History’s Judgement

…and another book to add to the growing pile:

In the Nightmare

RONALD RADOSH

We know that history holds many surprises. One does not expect to learn more about the secret history of the Gulag than we already know from both Aleksandr Solzhenitsyn’s Gulag Archipelago and Anne Applebaum’s Gulag: A History. This feat, however, is exactly what the Greek-born British documentary filmmaker Tim Tzouliadis has accomplished, in a book that should be placed alongside the others as a must-read account of the horrors Joseph Stalin inflicted upon his victims.
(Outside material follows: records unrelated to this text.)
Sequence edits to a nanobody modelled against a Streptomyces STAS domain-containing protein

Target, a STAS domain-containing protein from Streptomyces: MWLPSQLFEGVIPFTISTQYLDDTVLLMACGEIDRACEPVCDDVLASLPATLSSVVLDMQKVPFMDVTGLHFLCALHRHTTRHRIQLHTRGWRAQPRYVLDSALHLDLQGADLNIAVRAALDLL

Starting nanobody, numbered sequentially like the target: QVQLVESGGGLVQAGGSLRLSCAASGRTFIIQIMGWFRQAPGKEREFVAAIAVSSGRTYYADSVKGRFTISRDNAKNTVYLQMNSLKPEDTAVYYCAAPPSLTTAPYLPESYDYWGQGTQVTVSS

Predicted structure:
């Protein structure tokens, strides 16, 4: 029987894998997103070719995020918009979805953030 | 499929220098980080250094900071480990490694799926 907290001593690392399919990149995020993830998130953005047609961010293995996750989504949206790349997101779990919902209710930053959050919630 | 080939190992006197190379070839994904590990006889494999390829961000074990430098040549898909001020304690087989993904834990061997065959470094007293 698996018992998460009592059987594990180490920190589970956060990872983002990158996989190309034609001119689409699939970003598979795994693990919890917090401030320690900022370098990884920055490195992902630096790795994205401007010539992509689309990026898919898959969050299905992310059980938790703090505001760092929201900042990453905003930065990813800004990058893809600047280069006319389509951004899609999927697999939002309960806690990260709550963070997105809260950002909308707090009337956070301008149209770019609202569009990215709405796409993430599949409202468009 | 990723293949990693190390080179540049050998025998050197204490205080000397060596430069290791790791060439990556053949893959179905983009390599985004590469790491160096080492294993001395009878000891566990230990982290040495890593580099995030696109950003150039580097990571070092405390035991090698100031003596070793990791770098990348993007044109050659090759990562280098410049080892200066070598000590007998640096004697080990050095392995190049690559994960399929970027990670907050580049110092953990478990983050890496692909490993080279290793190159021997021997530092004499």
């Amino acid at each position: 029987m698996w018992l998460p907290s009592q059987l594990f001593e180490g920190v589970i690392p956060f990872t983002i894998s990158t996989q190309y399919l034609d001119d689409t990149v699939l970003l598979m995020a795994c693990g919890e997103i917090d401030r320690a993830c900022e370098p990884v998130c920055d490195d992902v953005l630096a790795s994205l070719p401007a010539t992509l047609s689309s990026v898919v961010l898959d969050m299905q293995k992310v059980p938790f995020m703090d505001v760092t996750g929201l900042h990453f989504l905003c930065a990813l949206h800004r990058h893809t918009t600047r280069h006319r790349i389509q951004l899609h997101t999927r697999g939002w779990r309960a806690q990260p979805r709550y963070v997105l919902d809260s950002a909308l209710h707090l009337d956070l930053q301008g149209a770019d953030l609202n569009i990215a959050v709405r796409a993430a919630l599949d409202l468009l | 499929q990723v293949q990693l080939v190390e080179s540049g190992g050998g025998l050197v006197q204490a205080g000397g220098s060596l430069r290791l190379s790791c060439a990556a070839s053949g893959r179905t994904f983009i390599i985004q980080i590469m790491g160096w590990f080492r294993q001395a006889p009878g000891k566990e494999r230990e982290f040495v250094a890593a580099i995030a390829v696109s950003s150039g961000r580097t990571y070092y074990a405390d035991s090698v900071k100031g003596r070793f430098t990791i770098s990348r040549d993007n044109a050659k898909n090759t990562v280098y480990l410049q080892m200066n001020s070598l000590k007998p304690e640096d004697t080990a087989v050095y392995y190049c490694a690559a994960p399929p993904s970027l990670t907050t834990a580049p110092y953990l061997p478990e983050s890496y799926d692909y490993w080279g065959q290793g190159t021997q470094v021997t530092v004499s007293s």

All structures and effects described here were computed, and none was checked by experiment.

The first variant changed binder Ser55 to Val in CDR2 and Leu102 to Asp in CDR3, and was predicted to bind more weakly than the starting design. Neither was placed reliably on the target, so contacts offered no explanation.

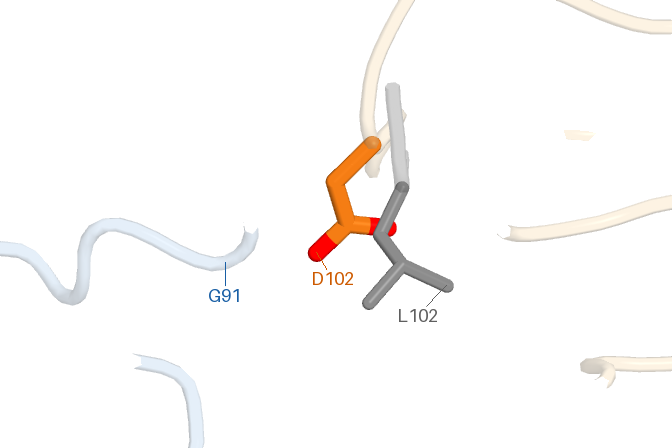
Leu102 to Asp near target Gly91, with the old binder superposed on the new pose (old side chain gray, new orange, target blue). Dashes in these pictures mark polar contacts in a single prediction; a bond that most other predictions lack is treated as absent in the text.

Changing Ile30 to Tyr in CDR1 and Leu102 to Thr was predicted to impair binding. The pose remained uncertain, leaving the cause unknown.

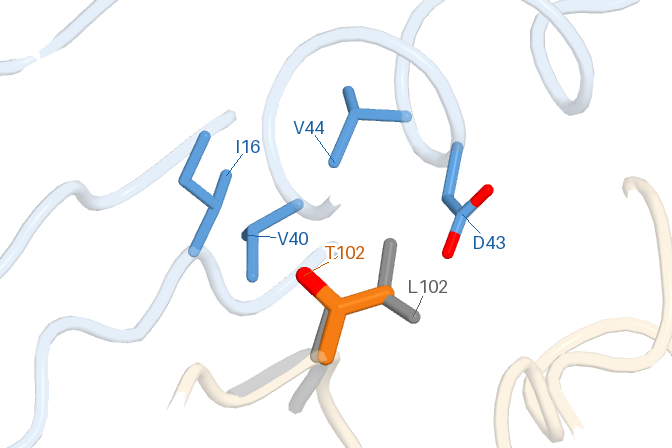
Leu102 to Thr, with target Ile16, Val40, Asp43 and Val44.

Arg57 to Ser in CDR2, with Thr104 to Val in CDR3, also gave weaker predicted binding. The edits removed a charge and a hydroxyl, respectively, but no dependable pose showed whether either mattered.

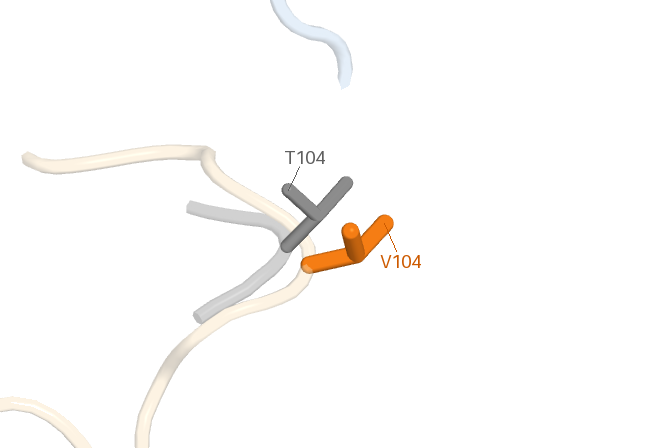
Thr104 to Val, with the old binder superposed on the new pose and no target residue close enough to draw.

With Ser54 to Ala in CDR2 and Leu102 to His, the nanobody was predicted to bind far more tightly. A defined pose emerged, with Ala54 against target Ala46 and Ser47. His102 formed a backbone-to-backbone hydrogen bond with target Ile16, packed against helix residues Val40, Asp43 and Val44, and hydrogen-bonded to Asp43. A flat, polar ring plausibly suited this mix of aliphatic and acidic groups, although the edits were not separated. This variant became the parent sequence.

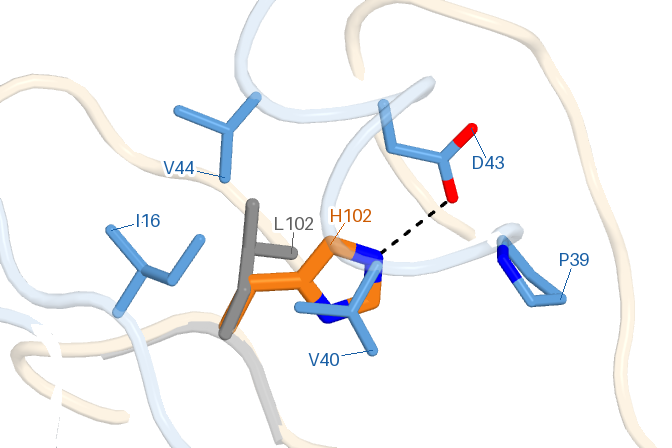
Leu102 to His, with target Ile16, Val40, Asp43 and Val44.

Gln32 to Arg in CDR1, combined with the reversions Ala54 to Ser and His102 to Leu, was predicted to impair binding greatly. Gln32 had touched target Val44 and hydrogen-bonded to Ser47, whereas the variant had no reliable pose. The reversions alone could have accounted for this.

What Tzouliadis offers is a dramatic account of the previously unknown story of the thousands of American citizens who, during the Depression, sought employment and a better future in the “worker’s paradise” built by the Russian Bolsheviks after the 1917 revolution. All kinds of Americans joined the exodus. Some of them were ethnic American Communists or fellow-travelers who wanted to help build socialism. The majority, however, were average Americans who could not help but be tempted by the offers coming from Moscow: Skilled workers were promised paid passage, jobs at high pay, paid vacations, and free medical care. When the Soviet agency Amtorg advertised for help in American papers in 1931, they got over 100,000 applications for slightly over 10,000 advertised jobs. The flood of immigrants included not only steelworkers and auto-assembly-line workers (including Walter and Victor Reuther) but also teachers, clerical workers, dentists, and doctors.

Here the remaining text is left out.